To paraphrase a famous proverb about a hammer: "If all you have are objects, everything looks like a dependency." We think that increasing abstraction often also increases complexity, and that the abstraction benefits are somewhat linear whereas the complexity negatives are exponential. So, our conclusion is that by making no distinction between different kinds of objects, many sound technologies run into incredibly difficult problems. The implementation of the programming platform (e.g. Java) is of course easier to implement with a hefty amount of scope reduction into as few as possible abstractions. But that is not the situation for the user. The abstraction is then required to be reversed when the rubber hits the road, e.g. ORM mapping must be declared explicitly by the programmer, often using separate tools and languages.

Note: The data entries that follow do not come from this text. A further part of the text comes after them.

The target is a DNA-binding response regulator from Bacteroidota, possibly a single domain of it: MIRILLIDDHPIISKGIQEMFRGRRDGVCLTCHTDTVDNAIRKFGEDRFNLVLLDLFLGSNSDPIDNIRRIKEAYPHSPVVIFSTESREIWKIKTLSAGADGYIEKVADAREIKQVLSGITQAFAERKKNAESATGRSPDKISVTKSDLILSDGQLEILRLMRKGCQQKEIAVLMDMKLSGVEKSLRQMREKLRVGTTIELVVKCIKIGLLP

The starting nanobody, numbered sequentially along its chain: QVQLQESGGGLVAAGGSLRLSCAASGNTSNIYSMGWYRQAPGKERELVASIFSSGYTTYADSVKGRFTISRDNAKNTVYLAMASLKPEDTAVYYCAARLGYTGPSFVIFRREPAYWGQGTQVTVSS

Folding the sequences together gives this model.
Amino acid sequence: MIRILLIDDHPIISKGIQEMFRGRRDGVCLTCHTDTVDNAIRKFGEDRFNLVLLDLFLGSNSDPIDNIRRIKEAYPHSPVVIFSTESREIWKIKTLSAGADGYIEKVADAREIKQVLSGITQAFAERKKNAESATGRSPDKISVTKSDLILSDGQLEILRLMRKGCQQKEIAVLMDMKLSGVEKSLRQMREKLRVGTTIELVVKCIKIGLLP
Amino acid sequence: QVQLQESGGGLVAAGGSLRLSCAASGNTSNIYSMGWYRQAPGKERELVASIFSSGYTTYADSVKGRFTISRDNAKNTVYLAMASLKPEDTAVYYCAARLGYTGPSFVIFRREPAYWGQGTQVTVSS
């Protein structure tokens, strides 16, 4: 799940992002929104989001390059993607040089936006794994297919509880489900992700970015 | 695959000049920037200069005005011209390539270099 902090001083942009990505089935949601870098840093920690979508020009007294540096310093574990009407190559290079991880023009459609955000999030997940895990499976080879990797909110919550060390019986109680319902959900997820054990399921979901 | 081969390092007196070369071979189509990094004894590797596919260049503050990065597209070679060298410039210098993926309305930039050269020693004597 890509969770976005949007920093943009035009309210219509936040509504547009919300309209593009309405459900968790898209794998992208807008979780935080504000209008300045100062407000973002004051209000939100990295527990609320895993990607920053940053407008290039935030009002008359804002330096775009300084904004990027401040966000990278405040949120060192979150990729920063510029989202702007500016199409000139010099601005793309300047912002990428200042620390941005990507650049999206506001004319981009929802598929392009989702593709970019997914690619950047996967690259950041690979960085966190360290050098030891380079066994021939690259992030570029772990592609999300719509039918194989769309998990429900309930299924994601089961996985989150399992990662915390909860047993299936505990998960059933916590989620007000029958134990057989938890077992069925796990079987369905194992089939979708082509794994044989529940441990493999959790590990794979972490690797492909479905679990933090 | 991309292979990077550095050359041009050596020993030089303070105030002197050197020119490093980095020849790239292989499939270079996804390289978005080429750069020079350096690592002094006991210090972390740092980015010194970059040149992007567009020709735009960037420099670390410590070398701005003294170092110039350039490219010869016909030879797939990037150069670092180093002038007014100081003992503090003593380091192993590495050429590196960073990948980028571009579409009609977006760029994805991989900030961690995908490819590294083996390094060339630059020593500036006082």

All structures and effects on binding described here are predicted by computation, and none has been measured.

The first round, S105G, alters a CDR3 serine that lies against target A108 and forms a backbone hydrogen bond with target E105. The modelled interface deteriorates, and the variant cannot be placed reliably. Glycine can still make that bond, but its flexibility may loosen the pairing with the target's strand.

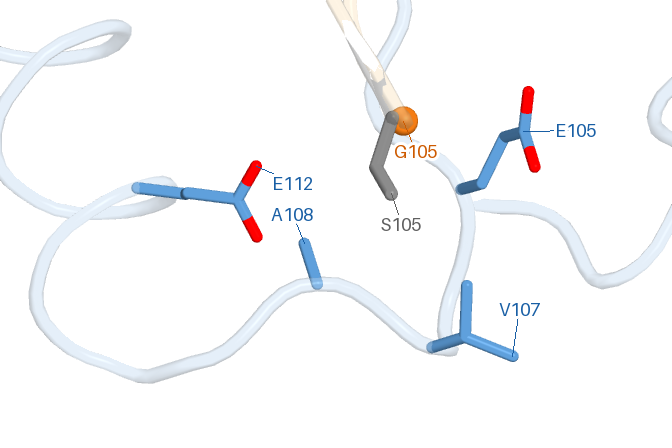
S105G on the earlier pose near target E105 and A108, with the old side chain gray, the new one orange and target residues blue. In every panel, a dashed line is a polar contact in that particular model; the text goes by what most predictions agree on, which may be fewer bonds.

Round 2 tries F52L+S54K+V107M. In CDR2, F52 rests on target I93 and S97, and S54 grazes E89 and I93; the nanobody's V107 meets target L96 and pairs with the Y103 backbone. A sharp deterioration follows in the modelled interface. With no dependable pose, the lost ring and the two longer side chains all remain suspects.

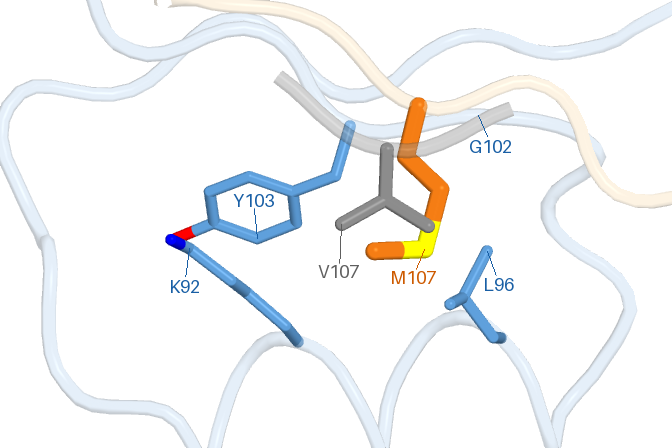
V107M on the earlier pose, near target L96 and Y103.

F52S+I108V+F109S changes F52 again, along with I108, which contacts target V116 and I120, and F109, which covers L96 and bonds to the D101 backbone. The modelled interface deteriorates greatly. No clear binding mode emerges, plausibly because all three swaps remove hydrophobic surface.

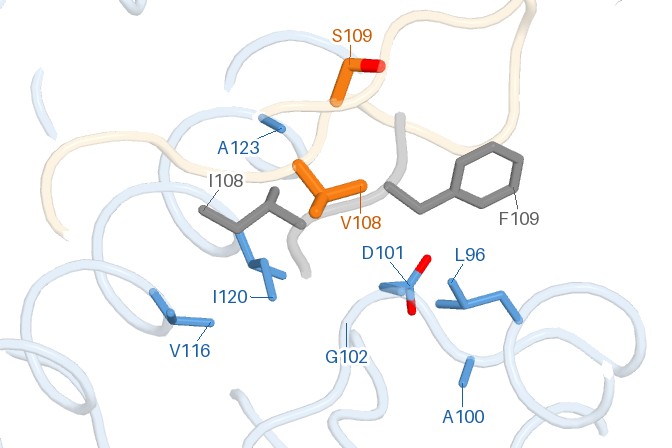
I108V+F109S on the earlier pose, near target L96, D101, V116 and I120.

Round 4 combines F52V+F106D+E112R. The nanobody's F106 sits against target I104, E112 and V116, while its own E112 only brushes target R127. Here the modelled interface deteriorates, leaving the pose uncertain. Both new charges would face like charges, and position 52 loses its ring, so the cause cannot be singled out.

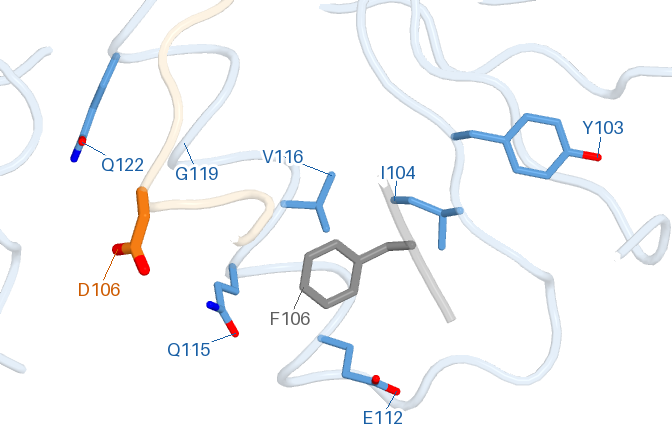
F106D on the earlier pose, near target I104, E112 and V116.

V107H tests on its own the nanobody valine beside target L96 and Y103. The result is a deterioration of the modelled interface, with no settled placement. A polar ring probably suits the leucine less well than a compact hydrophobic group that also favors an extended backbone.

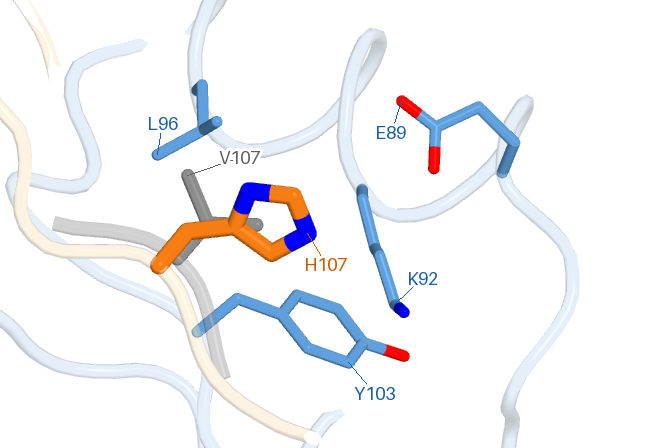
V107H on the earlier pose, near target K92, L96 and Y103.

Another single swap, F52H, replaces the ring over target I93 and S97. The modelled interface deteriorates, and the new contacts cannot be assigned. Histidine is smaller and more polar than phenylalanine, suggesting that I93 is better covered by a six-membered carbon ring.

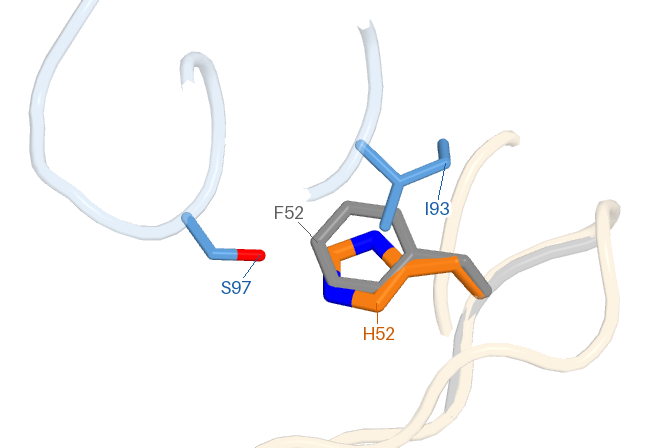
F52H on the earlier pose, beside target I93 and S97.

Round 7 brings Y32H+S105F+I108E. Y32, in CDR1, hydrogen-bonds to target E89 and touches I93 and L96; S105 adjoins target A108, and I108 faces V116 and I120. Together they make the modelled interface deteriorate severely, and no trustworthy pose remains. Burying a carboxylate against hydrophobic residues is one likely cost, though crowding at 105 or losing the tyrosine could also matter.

We think the solution was expressed more than 2500 years ago, first by Indian scholars and slightly later by Leucippus and Democritus. We are of course talking about atoms, and by using really small building blocks, we can express arbitrarily complex structures. By reducing the classes into what we in Composite Oriented Programming call Fragments, we limit the coupling network graph substantially. Re-use of Fragments becomes a reality, and by combination of Fragments, we compose larger structures, the Composites.
Composite Oriented Programming also view the object, we call it the Composite instance, as the first class citizen. The Composite instance can be cast to any context, meaning a different behavior can be applied to the Composite instance, without affecting its underlying state. And back. This in turn means that we can for instance create a ServerContextualInvoiceEntity, transport that across to a client, cast it to a GuiContextualInvoiceEntity do the modifications to the underlying state, possibly using extra interfaces and methods for interacting with the GUI environment, and then transport the modified object back to the server, cast it back to the ServerContextualInvoiceEntity, and then persist the changes.
Composite Oriented Programming is heavily influenced by the book "Domain Driven Design" by Eric Evans. And we are trying to use his analysis of the problem to provide the mechanisms needed to get the job done quicker and more reliably. Mr Evans talks about Applications, Layers, Modules, Specifications, SideEffects and so forth, and all of these should be present in a Composite Oriented Programming implementation, and to a large extent it is in Zest™.